Hi,
on Android at least, there is a flag, used by banking apps for example, that forbid screenshots to be taken, for security reasons (mainly because another app should not be able to capture a screen with such sensitive data).
I'd expect webapps with similar sensitive data to be able to tell the browser that screen capture should not be allowed when the webapp is used. The webmanifest seems to me like the best approach for that.
Example: I build my own banking webapp, and I don't want other apps on my phone to be able to take a screenshot while I use my webapp.
Thanks for reading.
That should probably be an API instead. You might allow screenshots of some parts of the app, but not all.
It might be possible to combine with a field in the manifest though. @owencm @PaulKinlan
Same for secure messaging apps, for example Signal uses this as well.

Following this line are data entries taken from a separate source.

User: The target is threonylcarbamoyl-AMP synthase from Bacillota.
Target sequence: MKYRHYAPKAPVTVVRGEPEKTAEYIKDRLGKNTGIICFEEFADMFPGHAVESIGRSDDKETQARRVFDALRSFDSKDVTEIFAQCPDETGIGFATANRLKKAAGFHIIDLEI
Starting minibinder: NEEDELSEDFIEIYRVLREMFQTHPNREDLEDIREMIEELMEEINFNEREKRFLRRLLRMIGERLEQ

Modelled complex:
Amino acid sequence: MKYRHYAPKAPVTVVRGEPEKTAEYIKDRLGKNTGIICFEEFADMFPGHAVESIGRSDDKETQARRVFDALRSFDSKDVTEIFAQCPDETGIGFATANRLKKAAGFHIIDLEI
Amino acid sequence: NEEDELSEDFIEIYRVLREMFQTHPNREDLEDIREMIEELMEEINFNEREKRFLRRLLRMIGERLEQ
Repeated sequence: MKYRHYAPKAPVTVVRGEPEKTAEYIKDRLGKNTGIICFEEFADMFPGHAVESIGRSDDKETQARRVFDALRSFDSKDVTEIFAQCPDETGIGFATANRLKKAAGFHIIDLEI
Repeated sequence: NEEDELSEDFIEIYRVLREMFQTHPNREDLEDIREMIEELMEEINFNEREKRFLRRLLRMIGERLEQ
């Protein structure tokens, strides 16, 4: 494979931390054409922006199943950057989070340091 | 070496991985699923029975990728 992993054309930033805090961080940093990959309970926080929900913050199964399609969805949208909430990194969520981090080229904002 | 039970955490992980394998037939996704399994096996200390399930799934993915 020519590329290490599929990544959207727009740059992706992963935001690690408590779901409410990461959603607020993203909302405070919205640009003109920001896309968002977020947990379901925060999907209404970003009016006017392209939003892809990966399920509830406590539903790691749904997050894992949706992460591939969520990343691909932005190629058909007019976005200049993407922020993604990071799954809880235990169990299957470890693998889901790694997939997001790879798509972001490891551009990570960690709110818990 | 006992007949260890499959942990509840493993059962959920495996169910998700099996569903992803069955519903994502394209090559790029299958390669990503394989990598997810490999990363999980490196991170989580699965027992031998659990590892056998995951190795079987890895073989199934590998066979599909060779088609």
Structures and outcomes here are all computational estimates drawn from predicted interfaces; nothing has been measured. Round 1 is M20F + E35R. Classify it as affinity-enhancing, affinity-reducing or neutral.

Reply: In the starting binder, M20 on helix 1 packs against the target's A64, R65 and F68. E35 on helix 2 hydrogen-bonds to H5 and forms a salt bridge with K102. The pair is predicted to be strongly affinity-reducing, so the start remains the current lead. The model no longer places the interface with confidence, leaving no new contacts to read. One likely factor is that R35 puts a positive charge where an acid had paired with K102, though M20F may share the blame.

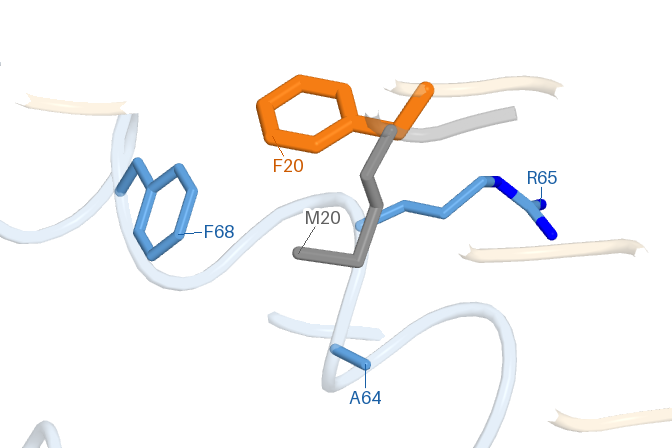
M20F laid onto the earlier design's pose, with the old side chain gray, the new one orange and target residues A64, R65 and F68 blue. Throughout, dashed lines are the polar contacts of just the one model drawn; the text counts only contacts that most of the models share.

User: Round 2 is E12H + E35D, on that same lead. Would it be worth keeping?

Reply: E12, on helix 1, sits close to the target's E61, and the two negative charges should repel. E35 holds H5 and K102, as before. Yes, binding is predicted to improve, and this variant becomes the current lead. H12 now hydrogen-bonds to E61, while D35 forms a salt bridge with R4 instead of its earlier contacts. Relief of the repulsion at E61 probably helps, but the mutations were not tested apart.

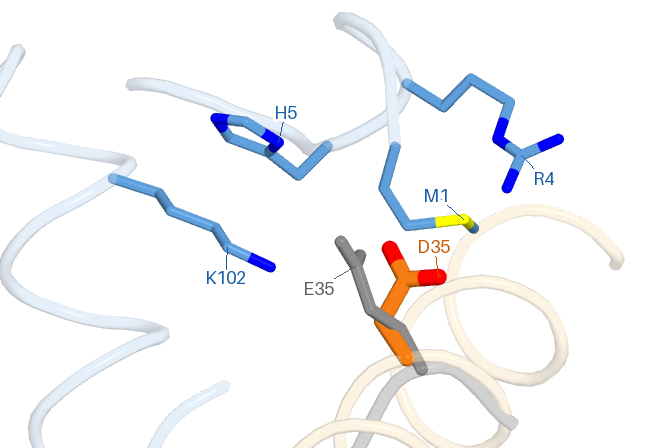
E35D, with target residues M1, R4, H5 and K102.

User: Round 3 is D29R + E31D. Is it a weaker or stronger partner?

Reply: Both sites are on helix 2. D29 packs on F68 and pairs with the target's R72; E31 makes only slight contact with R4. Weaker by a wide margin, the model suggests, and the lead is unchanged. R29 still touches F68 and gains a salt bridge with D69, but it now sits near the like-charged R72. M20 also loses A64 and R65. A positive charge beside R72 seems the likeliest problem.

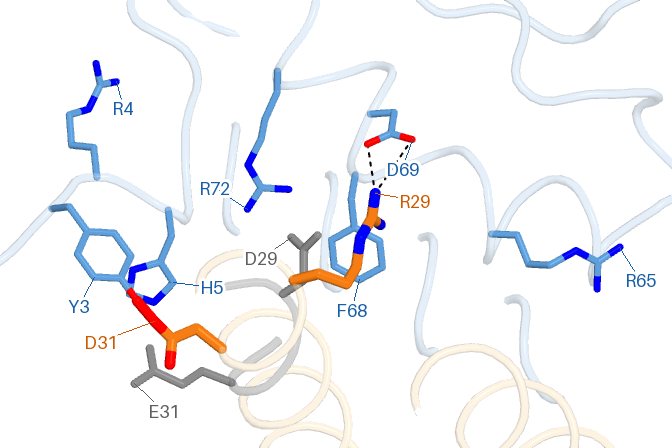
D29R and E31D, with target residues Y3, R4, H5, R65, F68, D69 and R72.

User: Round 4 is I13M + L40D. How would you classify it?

Are the usages always for the whole app? Or just for some screens? If some vendor is interested in adding support for this, then we can easily add a field to the manifest
Personally, I only know it from the whole app, but I haven't looked into it really.
I can't imagine a need for an app to allow only a part of the screen either.
You can have help and configuration screens which are not sensitive at all. We might be able to do this per scope.
The flag is set for the window. The window is the container of Activity. Each Activity or Fragment (part of an activity) is in this window. So it's easier to set it only once for the whole app than only for some Activities (screens) only. It can be remove or set easily but i think if it is set, it's very rare that it is set only for some screens.
From my experience (Signal messaging app mainly) the restriction is always on. If I want to screenshot the config / a message thread I will unset it, take my screenshot, reset it back on and share my screenshot.
As a user I'm more comfortable when the app never have screenshots enabled (it reminds me of an Android bug: even if Signal used the flag you could have a preview in the recent app list)
And if the app want to have an "easy share page" they could generate an image to download, a PDF or something else.
I don't thinks iOS supports this at all?
Such an API could only be offered on a best-effort basis. Some platforms (most?) won't support it. It can always be worked around by using another browser that doesn't support the feature. On Desktop platforms, you can't really prevent screen-capturing tools from capturing the entire desktop (unless maybe you dig deep into a DRM-video pipeline).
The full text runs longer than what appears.